Qui espongono 180 brand, e più della metà (ben 95) sono italiani. Come «Manzoni 24», griffe milanese «sfornata» dai laboratori di Condorpelli, nota azienda italiana nata nel 1950 da un piccolo laboratorio meneghino di pellicceria. Oggi le antiche tecniche e tutti i segreti della conceria tradizionale sono stati tramandati alla terza generazione della famiglia, che ha mantenuto la passione e la professionalità del fondatore, ma con un occhio aperto sui nuovi mercati e sulle nuove tendenze fashion.

Restando fedeli al dna della storica bottega di pellicceria la filosofia dell'azienda, che ha mantenuto tutta la sua produzione in Italia, rimane infatti sempre la stessa. Solo che la tradizione ora si fonde con l'innovazione, grazie ad un assiduo lavoro di ricerca sulle nuove tecniche di lavorazione e sull'accostamento di pellami e materiali diversi. Le collezioni sono il risultato di questa coerenza e sono sempre declinate in diverse linee, che spaziano dai modelli classici più sartoriali, di un'eleganza intramontabile, fino ai modelli più glamour dalle linee più contemporanee.

Scordiamoci la classica pelliccia della nonna, quindi, perché nelle collezioni di Manzoni 24 (in vendita nell'omonimo flagshipstore milanese di Via Manzoni 24) la sperimentazione regna sovrana. Qui si gioca mixando materiali classici e tessuti fra più innovativi presenti sul mercato (l'azienda si aggiudica sempre i migliori in circolazione), anche se l'accostamento più richiesto resta sempre quello fra cashmere e pelliccia.

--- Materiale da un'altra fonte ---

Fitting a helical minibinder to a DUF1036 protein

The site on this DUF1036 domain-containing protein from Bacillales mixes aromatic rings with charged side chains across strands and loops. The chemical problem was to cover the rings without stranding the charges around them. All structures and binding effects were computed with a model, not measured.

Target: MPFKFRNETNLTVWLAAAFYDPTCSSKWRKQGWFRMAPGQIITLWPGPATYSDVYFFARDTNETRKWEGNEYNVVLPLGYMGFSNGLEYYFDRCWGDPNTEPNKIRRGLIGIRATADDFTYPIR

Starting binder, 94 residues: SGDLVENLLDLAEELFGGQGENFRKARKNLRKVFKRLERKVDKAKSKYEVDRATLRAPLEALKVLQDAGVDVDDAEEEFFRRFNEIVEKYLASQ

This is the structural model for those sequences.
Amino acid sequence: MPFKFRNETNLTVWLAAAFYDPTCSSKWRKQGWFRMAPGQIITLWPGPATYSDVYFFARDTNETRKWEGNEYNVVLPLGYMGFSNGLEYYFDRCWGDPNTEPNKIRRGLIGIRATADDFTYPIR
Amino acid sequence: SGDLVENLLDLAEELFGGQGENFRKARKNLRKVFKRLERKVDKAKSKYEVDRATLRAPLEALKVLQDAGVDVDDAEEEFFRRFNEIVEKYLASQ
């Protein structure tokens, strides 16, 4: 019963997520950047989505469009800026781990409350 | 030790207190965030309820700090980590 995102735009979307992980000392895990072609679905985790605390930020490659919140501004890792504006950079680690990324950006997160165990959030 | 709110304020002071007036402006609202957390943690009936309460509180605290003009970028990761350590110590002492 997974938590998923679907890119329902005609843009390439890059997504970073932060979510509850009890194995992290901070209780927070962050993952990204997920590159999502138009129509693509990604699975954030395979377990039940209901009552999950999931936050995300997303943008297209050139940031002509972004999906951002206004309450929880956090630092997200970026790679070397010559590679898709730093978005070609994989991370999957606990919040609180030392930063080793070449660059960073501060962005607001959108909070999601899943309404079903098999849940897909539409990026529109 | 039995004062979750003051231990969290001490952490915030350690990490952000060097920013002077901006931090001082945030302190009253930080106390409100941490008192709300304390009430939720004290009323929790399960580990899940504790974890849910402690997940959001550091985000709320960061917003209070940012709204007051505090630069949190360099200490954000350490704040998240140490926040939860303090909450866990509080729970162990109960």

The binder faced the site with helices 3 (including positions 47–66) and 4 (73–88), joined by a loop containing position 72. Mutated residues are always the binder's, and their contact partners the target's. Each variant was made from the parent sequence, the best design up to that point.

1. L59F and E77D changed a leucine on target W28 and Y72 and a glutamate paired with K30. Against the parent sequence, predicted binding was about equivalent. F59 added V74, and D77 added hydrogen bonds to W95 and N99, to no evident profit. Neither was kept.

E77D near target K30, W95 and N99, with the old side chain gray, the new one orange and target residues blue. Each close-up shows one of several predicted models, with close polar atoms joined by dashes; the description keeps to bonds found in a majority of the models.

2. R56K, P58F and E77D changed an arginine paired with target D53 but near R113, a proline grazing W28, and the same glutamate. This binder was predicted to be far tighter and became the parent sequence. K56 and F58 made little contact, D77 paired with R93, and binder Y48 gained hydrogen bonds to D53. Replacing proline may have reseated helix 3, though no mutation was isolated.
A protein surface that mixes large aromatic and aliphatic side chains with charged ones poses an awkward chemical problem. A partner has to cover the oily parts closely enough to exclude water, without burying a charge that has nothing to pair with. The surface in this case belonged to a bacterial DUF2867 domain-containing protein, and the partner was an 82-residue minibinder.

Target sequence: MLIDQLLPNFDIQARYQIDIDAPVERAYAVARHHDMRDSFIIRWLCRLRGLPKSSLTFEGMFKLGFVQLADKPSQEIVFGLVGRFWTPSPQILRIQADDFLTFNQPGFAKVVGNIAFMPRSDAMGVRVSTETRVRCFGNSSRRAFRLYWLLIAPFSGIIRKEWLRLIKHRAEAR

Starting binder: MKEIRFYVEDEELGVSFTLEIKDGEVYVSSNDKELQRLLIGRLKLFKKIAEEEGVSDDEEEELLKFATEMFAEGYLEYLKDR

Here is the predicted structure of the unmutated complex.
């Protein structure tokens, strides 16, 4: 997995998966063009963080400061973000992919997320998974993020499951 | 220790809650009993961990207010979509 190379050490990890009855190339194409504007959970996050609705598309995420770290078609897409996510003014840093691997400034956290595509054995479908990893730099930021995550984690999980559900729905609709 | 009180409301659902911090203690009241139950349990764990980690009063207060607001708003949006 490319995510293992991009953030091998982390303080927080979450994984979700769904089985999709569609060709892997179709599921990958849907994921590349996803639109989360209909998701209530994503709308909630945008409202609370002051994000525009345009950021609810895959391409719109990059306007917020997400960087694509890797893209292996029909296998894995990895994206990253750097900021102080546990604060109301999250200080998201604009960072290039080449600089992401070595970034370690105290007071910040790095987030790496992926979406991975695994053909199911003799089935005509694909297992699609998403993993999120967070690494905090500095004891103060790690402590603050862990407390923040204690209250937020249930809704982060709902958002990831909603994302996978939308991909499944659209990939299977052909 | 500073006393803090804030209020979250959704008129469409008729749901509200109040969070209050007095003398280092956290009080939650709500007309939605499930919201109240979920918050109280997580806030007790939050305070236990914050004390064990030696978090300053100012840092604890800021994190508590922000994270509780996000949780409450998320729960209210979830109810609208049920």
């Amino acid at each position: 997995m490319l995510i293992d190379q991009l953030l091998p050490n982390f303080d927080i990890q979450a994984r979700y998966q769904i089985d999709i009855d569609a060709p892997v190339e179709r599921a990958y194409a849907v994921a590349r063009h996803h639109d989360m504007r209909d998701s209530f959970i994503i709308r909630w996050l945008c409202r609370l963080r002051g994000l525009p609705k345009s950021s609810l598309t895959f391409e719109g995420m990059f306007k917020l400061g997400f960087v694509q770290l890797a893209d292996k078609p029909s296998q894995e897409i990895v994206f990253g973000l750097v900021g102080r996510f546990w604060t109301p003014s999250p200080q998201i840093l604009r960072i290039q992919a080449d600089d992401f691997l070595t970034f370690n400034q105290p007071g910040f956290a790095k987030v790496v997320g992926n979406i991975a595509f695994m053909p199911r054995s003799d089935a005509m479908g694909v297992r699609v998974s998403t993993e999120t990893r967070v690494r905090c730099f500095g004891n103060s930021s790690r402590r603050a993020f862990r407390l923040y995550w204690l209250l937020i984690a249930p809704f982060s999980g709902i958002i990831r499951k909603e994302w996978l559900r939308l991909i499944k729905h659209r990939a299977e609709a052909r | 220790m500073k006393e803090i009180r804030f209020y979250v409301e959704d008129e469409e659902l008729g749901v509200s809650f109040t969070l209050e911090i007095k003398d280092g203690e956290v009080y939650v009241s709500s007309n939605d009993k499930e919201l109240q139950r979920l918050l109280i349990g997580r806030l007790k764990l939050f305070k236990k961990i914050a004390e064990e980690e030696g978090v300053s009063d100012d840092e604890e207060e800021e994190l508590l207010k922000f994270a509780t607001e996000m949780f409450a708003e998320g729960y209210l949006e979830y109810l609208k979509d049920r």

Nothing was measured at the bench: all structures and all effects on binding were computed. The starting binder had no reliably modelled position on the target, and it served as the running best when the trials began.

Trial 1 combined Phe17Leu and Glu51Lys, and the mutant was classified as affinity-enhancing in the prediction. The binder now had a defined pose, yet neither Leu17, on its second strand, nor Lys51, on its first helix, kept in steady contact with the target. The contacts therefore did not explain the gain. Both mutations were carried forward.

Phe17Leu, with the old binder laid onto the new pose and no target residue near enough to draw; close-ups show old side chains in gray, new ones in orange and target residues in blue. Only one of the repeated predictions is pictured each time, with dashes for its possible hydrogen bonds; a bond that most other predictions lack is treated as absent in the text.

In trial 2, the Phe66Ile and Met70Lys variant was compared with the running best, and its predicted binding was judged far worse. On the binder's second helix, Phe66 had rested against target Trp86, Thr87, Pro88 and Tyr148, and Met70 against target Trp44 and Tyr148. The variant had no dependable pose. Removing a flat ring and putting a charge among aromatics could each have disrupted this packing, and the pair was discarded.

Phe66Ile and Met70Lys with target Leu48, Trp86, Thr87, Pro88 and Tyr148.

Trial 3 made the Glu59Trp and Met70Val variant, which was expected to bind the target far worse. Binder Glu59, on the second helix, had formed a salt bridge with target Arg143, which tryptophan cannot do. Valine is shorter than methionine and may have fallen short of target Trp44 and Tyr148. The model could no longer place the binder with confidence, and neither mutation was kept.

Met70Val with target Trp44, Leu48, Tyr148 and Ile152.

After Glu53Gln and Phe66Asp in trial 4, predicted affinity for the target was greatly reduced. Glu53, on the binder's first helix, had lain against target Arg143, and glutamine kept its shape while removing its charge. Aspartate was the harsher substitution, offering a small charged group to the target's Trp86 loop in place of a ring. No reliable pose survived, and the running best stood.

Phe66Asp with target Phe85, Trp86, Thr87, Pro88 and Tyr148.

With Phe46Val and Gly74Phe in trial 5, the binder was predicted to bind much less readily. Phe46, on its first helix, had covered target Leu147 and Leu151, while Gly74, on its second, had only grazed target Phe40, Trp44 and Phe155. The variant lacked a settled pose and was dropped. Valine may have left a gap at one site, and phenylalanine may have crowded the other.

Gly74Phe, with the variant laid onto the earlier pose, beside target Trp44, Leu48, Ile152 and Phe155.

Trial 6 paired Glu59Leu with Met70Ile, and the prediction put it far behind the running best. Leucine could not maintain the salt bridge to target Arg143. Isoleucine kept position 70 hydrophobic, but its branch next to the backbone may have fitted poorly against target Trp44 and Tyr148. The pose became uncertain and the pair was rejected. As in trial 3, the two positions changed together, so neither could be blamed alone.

Tante le novità anche sul fronte del design: c'è il cappotto in visone sfoderato superleggero, c'è il caban in agnello di Persia degradè, ci sono i gilet dai colori accesi, i montgomery e molto patchwork. E ancora le mantelle, i ponchi, i montoni. Tutto declinato nei colori di stagione, quelli del prossimo inverno. Da quelli accesi alle tonalità pastello, ci si potrà davvero sbizzarrire (anche) con una pelliccia, come insegnano i tanti stilisti che le hanno fatte sfilare durante la settimana della moda di Milano, e non solo per i grandi freddi perché oggi la pelliccia (in versione estiva) si porta anche ad alte temperature ed è sempre meno noiosa. Per smentire chi è ancora convinto che a Milano domini ancora il solito blu.